Turned out we were in and out of the same shops only because we were all looking at the European football kits. (Always on the lookout for discounted last-season ManC gear.) Given the opportunity of tight environs, the guys in fact were eager to strike up a conversation and find out who the pale foreigner was. They confirmed something I had seen repeatedly by that point in my travel in Algeria: More than their elders, young people's English is good, they are up to speed on global politics, and they want to know why they don't have the same social and economic security and opportunity that they see young people enjoying in Europe, just across the Mediterranean.
A Bouteflika banner flies opposite Le Grande Post.
The fellows were eager to tell me what European football clubs they followed, and what towns they were from and how they lived their lives in Algeria. They also were eager to tell me about Algerian politics—though hushed their voices when they said that the status quo needs to change, and the older generation's tight grip on leadership needs to give way. Outside from the city streets, one could look up in any direction to see billboards and banners bearing the smiling face of Algeria's cult-of-personality president since 1999, Abdelaziz Bouteflika.
When I came home and people asked about Algeria, I often said: it's teetering on the point of a major transition—which is going to happen one way or another, peacefully, or by popular uprising—because the young-adult cohort, now irreversibly integrated into the world by our globalized information technology, are not content with stalled development and socioeconomic marginalization.
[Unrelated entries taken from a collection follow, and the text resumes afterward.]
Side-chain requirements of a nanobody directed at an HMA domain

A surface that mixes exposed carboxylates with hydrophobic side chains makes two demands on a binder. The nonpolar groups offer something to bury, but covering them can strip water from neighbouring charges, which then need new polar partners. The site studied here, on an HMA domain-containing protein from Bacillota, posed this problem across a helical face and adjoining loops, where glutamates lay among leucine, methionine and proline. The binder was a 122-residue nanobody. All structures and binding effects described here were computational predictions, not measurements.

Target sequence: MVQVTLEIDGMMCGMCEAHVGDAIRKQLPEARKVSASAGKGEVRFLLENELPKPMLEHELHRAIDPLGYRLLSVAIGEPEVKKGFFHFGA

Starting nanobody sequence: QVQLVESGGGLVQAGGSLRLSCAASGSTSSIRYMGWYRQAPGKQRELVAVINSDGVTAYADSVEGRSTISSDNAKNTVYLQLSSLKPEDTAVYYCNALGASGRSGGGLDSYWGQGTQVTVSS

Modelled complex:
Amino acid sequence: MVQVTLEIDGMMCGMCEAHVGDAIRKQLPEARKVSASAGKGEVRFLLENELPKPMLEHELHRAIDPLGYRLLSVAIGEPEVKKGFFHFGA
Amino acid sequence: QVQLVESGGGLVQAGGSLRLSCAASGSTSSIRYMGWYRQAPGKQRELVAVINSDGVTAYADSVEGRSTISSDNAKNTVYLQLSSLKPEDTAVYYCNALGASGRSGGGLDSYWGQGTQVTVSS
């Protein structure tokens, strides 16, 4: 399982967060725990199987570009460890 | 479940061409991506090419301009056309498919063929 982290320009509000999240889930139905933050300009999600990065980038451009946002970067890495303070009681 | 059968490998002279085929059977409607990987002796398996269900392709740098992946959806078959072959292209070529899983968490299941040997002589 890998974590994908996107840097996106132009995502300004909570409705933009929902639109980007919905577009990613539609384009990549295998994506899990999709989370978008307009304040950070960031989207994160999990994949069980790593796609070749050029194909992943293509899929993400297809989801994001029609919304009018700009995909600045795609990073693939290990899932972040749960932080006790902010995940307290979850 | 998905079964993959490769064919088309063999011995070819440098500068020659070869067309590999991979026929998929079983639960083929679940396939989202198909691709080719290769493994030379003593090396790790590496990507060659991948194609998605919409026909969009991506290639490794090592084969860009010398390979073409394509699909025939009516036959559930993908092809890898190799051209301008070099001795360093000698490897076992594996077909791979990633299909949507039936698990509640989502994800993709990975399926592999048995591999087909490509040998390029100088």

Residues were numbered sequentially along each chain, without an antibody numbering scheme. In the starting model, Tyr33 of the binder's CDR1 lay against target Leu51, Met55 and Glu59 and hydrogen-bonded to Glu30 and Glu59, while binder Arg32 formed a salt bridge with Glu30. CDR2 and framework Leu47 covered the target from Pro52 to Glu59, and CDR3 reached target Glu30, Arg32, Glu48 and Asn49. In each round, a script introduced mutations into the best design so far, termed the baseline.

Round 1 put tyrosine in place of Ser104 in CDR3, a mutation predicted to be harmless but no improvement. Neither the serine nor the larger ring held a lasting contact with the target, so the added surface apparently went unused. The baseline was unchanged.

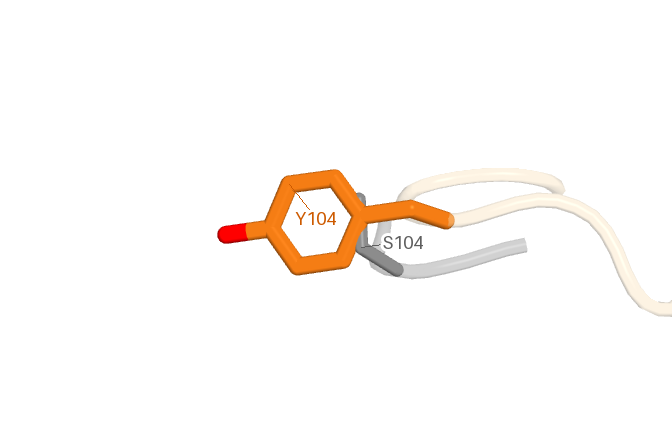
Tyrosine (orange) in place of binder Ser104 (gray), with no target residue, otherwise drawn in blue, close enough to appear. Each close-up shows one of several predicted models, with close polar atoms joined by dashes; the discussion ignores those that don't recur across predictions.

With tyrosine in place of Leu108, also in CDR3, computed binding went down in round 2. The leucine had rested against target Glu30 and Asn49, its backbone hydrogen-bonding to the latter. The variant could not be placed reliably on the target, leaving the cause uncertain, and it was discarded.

Downtown Algiers, Le Grande Poste at middle left
Naturally as protestors took to the streets in recent weeks in Algiers, I've been thinking a lot about my fellow football supporters. I see the flag-waving crowds filling the streets around the Old Post Office and wonder whether the guys are there, sporting their favorite kits behind their green-and-white flags. Now Bouteflika has stepped down, and the government is effectively back in military hands. The military has a mixed record, at once supporting popular demands for progressive leadership and having a limited patience with protests in the streets.
I hope my fellows are OK, and Algeria can deliver the opportunity that they deserve. Maybe one day I'll see them in the stands at Santiago Bernabéu.